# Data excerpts

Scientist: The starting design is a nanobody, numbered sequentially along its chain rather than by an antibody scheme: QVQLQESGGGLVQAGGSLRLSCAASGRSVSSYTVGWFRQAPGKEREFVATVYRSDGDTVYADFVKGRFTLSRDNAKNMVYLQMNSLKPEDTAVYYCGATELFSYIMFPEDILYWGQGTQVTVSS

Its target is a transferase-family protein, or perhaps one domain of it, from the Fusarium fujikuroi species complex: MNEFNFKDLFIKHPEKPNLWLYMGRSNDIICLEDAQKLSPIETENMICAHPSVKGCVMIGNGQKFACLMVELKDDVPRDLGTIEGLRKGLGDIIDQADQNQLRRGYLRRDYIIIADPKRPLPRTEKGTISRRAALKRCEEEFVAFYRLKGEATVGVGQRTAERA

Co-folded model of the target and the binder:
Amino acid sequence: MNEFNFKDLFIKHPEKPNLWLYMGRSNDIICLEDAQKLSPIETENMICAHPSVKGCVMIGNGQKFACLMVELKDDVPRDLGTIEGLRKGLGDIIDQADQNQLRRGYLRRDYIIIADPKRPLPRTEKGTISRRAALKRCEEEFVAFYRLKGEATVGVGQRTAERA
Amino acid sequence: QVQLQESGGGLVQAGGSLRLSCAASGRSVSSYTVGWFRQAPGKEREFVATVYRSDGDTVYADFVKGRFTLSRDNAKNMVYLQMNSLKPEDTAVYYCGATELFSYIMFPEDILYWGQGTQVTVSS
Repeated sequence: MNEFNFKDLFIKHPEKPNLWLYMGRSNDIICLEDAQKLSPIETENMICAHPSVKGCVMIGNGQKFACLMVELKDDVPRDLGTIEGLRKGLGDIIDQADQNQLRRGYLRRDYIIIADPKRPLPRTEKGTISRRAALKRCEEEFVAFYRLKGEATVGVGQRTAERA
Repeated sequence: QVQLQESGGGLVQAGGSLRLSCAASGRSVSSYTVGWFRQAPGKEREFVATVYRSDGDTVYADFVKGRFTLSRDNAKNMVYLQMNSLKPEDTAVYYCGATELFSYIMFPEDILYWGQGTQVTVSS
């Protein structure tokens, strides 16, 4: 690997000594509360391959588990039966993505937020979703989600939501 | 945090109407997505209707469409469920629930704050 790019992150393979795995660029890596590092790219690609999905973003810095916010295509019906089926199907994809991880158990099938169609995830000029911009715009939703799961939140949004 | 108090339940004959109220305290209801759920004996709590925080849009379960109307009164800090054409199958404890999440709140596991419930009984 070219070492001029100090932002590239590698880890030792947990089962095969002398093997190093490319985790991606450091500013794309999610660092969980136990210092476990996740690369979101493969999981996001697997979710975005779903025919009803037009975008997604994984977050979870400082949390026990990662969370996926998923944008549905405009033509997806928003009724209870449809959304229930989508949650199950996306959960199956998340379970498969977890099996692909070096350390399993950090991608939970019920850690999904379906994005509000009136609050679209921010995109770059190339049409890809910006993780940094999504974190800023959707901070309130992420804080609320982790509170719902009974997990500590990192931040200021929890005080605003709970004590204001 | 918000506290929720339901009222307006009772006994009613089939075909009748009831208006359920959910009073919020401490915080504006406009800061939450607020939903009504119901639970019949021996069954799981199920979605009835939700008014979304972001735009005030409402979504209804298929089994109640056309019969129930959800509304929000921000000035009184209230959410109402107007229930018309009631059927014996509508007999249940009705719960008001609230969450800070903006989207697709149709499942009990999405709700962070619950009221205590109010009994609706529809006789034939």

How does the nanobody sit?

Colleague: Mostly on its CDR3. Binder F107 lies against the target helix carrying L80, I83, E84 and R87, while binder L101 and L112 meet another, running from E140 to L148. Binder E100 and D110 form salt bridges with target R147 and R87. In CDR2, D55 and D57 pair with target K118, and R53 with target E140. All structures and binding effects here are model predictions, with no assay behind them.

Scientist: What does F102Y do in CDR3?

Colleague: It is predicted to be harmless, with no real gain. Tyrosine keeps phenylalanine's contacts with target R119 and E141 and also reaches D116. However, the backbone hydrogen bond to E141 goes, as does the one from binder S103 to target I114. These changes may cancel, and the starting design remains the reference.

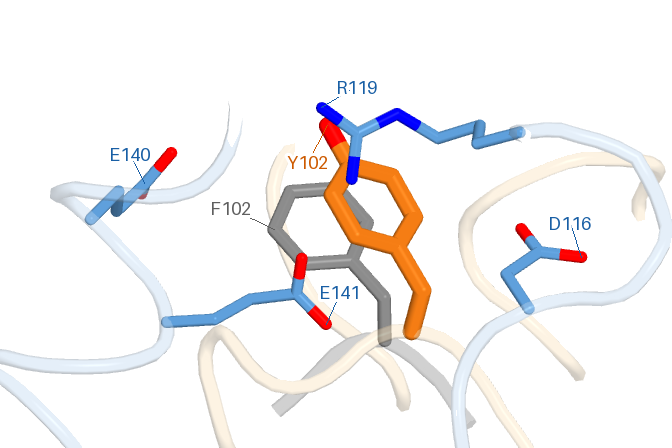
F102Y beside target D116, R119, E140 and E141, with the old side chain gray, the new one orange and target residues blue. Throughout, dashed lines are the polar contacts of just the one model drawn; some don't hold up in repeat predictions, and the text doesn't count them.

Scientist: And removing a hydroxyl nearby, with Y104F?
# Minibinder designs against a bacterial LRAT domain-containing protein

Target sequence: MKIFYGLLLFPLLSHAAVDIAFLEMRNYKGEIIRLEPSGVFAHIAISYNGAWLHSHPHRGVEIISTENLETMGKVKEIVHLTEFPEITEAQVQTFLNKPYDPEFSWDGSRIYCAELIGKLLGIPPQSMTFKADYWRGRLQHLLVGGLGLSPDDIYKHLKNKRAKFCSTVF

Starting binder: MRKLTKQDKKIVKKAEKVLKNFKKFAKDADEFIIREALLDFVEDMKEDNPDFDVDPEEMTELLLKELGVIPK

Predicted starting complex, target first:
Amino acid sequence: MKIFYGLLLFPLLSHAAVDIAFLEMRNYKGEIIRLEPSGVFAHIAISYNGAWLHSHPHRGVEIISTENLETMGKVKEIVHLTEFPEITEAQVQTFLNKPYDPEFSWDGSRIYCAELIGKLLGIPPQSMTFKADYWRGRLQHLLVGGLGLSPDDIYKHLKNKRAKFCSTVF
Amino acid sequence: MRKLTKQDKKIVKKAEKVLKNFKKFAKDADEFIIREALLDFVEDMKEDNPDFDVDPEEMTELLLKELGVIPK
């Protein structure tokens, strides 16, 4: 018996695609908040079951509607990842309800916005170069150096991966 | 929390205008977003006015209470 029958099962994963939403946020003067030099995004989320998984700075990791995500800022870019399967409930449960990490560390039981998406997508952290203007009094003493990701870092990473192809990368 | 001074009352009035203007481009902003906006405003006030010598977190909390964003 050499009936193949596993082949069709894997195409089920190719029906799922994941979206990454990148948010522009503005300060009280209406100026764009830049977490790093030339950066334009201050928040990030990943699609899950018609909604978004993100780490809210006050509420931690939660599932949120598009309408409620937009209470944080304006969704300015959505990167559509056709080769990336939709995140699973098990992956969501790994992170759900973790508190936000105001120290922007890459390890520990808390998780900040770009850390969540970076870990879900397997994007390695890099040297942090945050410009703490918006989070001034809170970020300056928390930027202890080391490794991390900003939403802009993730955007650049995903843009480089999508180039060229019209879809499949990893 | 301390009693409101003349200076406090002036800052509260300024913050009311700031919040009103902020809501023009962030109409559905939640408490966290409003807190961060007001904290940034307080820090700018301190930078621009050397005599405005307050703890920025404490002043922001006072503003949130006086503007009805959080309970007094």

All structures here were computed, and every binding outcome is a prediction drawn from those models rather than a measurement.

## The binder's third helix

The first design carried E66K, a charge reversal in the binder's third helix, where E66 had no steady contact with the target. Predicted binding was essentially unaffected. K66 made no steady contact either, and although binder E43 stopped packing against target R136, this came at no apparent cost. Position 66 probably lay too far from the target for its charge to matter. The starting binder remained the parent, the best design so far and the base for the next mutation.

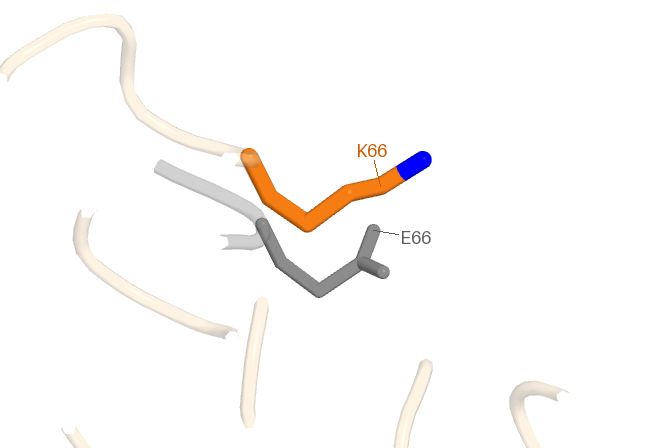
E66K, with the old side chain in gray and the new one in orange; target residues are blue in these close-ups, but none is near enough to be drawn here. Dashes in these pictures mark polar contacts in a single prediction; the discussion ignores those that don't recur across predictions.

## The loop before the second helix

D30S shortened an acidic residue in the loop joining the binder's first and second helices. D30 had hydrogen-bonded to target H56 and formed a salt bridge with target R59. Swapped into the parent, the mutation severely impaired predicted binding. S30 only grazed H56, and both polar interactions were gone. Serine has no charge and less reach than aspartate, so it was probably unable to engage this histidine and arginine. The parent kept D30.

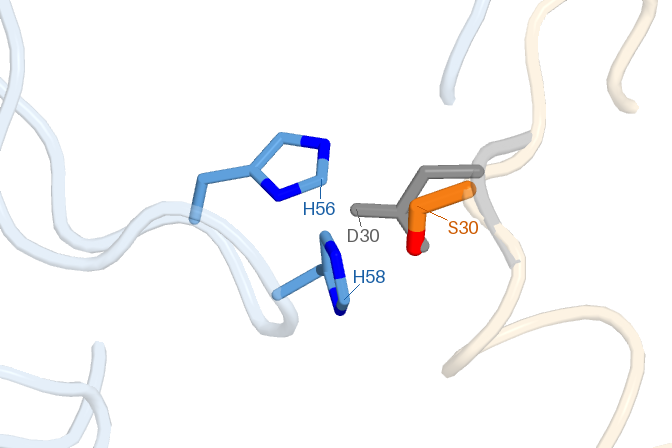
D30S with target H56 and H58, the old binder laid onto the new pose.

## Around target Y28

==

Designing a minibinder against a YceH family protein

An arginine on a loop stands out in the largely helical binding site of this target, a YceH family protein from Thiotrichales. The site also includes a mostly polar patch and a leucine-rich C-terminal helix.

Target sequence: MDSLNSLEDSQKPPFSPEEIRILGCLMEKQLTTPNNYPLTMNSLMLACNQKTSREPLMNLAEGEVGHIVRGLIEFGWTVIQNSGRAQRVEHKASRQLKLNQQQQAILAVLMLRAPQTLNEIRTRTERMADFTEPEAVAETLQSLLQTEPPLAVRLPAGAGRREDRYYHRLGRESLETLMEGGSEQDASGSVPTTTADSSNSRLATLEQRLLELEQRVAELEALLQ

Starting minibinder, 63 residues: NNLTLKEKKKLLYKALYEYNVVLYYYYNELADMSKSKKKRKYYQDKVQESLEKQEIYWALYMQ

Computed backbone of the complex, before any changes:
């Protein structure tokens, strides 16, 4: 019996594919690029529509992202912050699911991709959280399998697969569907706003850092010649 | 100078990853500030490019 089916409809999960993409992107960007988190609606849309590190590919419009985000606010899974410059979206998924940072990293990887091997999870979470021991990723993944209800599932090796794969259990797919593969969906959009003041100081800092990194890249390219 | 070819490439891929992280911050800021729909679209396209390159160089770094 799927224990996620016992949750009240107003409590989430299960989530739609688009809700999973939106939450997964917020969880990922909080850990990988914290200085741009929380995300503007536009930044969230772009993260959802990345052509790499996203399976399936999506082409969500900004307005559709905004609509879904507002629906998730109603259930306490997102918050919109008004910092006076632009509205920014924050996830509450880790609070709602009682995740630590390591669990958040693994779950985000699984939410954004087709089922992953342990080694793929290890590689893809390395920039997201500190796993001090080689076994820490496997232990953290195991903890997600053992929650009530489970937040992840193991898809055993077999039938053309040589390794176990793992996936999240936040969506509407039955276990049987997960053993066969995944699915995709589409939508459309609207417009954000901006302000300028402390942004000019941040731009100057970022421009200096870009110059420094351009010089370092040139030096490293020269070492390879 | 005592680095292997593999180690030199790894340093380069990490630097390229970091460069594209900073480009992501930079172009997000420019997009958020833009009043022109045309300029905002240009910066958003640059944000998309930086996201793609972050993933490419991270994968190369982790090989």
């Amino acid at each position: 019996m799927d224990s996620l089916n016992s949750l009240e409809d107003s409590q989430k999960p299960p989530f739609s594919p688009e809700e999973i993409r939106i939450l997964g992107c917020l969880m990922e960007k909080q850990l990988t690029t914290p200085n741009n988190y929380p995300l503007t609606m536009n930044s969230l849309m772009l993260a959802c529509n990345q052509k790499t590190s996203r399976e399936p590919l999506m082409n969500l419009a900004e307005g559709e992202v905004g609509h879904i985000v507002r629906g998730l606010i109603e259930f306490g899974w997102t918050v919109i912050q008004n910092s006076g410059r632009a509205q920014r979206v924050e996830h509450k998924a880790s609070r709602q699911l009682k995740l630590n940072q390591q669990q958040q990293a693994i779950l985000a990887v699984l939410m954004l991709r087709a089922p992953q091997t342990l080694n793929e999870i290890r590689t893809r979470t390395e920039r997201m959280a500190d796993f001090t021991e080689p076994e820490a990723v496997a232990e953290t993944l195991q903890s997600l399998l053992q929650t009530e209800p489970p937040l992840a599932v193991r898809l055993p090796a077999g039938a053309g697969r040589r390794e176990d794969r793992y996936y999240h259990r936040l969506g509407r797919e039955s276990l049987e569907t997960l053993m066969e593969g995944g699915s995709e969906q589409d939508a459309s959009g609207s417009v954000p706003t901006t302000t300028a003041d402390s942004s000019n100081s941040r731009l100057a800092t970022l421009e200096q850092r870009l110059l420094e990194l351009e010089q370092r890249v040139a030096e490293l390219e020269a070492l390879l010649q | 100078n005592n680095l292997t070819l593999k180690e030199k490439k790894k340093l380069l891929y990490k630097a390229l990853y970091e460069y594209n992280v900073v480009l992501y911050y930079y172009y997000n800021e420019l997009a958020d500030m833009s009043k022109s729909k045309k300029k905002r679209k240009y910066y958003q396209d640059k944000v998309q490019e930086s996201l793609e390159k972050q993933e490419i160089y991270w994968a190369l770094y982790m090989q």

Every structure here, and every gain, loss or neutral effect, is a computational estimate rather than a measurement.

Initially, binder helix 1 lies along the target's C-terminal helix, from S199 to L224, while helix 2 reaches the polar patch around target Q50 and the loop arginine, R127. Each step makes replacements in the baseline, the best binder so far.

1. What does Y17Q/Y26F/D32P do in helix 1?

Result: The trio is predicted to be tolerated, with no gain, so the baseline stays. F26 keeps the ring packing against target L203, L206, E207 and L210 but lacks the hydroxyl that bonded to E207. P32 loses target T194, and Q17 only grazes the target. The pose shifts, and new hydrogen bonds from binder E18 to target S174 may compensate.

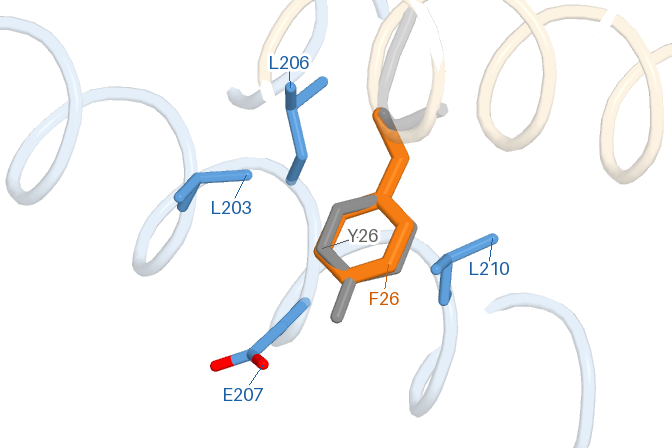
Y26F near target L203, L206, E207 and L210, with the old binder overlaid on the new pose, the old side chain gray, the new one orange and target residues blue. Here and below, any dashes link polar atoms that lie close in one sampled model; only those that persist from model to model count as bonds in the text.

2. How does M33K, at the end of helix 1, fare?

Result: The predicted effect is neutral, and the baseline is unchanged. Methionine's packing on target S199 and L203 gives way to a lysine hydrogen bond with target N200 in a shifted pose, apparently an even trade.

# WHAT TO DO
Look back at the data above, then output exactly the lines from the line holding "How does the nanobody sit?" up to and including the line holding "Predicted starting complex, target". Leave out the pictures.

# RESULT
How does the nanobody sit?

Colleague: Mostly on its CDR3. Binder F107 lies against the target helix carrying L80, I83, E84 and R87, while binder L101 and L112 meet another, running from E140 to L148. Binder E100 and D110 form salt bridges with target R147 and R87. In CDR2, D55 and D57 pair with target K118, and R53 with target E140. All structures and binding effects here are model predictions, with no assay behind them.

Scientist: What does F102Y do in CDR3?

Colleague: It is predicted to be harmless, with no real gain. Tyrosine keeps phenylalanine's contacts with target R119 and E141 and also reaches D116. However, the backbone hydrogen bond to E141 goes, as does the one from binder S103 to target I114. These changes may cancel, and the starting design remains the reference.

F102Y beside target D116, R119, E140 and E141, with the old side chain gray, the new one orange and target residues blue. Throughout, dashed lines are the polar contacts of just the one model drawn; some don't hold up in repeat predictions, and the text doesn't count them.

Scientist: And removing a hydroxyl nearby, with Y104F?
# Minibinder designs against a bacterial LRAT domain-containing protein

Target sequence: MKIFYGLLLFPLLSHAAVDIAFLEMRNYKGEIIRLEPSGVFAHIAISYNGAWLHSHPHRGVEIISTENLETMGKVKEIVHLTEFPEITEAQVQTFLNKPYDPEFSWDGSRIYCAELIGKLLGIPPQSMTFKADYWRGRLQHLLVGGLGLSPDDIYKHLKNKRAKFCSTVF

Starting binder: MRKLTKQDKKIVKKAEKVLKNFKKFAKDADEFIIREALLDFVEDMKEDNPDFDVDPEEMTELLLKELGVIPK

Predicted starting complex, target first:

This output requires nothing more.